| TASK REQUIREMENTS |
An exact transcription of the lines below, from the first through the one containing "A model of the", is the only output wanted.

[Opening PROVIDED RECORDS section]

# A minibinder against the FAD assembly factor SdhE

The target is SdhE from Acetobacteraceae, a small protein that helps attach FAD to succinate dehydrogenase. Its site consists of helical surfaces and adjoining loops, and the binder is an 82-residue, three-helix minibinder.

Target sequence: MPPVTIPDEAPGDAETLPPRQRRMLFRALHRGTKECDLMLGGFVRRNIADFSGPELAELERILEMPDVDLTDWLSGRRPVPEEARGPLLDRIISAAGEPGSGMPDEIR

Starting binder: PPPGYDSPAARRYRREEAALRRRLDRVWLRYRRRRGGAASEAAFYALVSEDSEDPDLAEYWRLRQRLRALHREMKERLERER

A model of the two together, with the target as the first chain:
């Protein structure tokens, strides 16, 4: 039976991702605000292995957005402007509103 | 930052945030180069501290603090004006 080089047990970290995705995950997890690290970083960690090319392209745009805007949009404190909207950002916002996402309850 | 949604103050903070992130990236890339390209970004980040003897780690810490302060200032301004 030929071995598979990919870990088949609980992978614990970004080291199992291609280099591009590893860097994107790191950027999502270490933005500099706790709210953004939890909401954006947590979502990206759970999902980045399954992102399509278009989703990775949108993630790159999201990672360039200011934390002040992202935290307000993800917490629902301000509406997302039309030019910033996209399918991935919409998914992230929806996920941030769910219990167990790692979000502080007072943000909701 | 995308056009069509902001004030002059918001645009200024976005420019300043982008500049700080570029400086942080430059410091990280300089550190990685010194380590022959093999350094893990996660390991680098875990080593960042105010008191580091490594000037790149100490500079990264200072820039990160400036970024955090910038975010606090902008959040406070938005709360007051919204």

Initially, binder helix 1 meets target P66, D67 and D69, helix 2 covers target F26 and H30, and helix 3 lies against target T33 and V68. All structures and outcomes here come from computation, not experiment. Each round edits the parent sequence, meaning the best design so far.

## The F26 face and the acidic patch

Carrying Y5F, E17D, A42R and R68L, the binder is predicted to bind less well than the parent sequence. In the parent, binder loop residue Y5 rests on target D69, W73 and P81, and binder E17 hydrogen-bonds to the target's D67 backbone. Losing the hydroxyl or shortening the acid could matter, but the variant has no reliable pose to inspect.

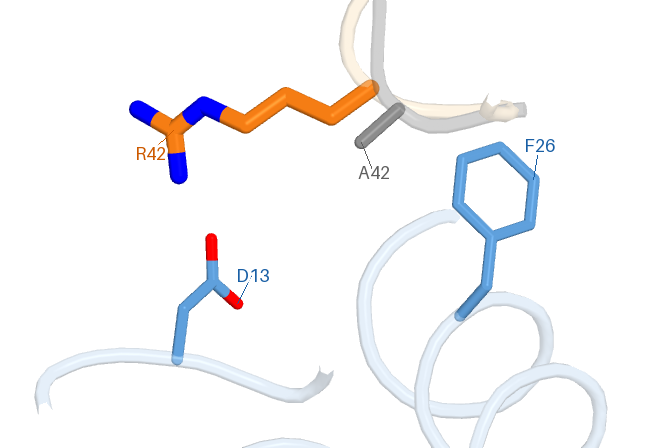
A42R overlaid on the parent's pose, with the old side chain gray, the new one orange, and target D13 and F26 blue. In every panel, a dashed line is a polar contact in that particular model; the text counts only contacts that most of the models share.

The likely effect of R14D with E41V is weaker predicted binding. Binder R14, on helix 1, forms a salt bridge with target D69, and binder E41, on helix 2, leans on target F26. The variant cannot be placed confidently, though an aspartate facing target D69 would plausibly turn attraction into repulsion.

[Closing PROVIDED RECORDS section]

| OUTPUT OF THE TASK |
# A minibinder against the FAD assembly factor SdhE

The target is SdhE from Acetobacteraceae, a small protein that helps attach FAD to succinate dehydrogenase. Its site consists of helical surfaces and adjoining loops, and the binder is an 82-residue, three-helix minibinder.

Target sequence: MPPVTIPDEAPGDAETLPPRQRRMLFRALHRGTKECDLMLGGFVRRNIADFSGPELAELERILEMPDVDLTDWLSGRRPVPEEARGPLLDRIISAAGEPGSGMPDEIR

Starting binder: PPPGYDSPAARRYRREEAALRRRLDRVWLRYRRRRGGAASEAAFYALVSEDSEDPDLAEYWRLRQRLRALHREMKERLERER

A model of the two together, with the target as the first chain:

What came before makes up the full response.